Task goal: Return every line below in which "second" appears.

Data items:
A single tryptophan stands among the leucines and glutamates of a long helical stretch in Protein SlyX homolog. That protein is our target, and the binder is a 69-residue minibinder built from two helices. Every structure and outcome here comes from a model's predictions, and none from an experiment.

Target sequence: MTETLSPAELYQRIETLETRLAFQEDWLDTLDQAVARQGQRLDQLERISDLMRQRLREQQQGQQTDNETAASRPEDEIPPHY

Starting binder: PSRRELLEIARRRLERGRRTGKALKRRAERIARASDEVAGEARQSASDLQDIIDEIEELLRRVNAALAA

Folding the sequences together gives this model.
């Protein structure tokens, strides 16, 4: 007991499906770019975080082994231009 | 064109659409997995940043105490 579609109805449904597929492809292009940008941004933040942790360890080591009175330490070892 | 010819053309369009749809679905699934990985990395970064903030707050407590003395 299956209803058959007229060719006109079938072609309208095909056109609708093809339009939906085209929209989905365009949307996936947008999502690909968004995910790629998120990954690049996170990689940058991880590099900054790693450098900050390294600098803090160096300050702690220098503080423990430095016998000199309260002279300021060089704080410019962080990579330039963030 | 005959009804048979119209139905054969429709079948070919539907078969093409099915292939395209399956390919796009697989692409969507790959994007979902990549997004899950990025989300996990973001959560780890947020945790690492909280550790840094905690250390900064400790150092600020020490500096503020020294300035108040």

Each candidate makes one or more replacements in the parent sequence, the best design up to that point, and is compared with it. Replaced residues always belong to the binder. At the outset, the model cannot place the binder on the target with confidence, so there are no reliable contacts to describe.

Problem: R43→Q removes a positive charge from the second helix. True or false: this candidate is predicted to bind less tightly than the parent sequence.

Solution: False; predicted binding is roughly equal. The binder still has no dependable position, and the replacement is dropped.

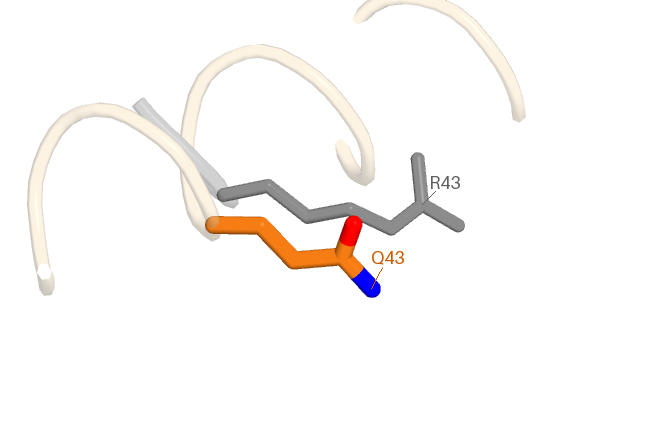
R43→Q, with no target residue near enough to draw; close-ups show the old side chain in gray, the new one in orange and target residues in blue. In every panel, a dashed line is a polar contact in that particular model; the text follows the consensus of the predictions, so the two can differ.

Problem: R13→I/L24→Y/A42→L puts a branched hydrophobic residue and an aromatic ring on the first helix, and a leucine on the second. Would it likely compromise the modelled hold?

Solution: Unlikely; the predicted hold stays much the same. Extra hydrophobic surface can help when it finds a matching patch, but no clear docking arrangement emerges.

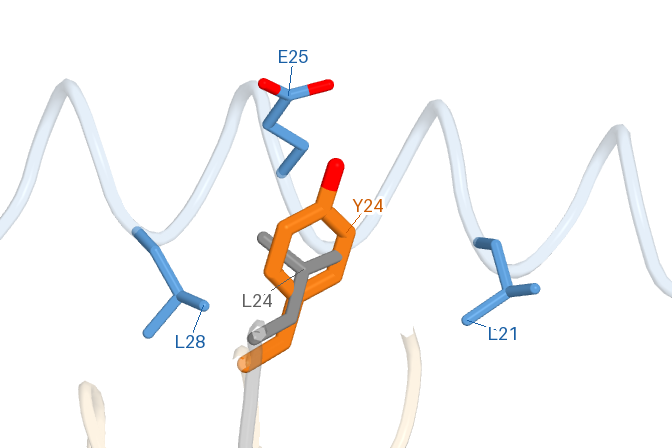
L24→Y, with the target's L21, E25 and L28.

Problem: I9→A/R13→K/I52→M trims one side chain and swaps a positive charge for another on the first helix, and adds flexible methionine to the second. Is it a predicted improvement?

Written answer:
Problem: R43→Q removes a positive charge from the second helix. True or false: this candidate is predicted to bind less tightly than the parent sequence.
Problem: R13→I/L24→Y/A42→L puts a branched hydrophobic residue and an aromatic ring on the first helix, and a leucine on the second. Would it likely compromise the modelled hold?
Problem: I9→A/R13→K/I52→M trims one side chain and swaps a positive charge for another on the first helix, and adds flexible methionine to the second. Is it a predicted improvement?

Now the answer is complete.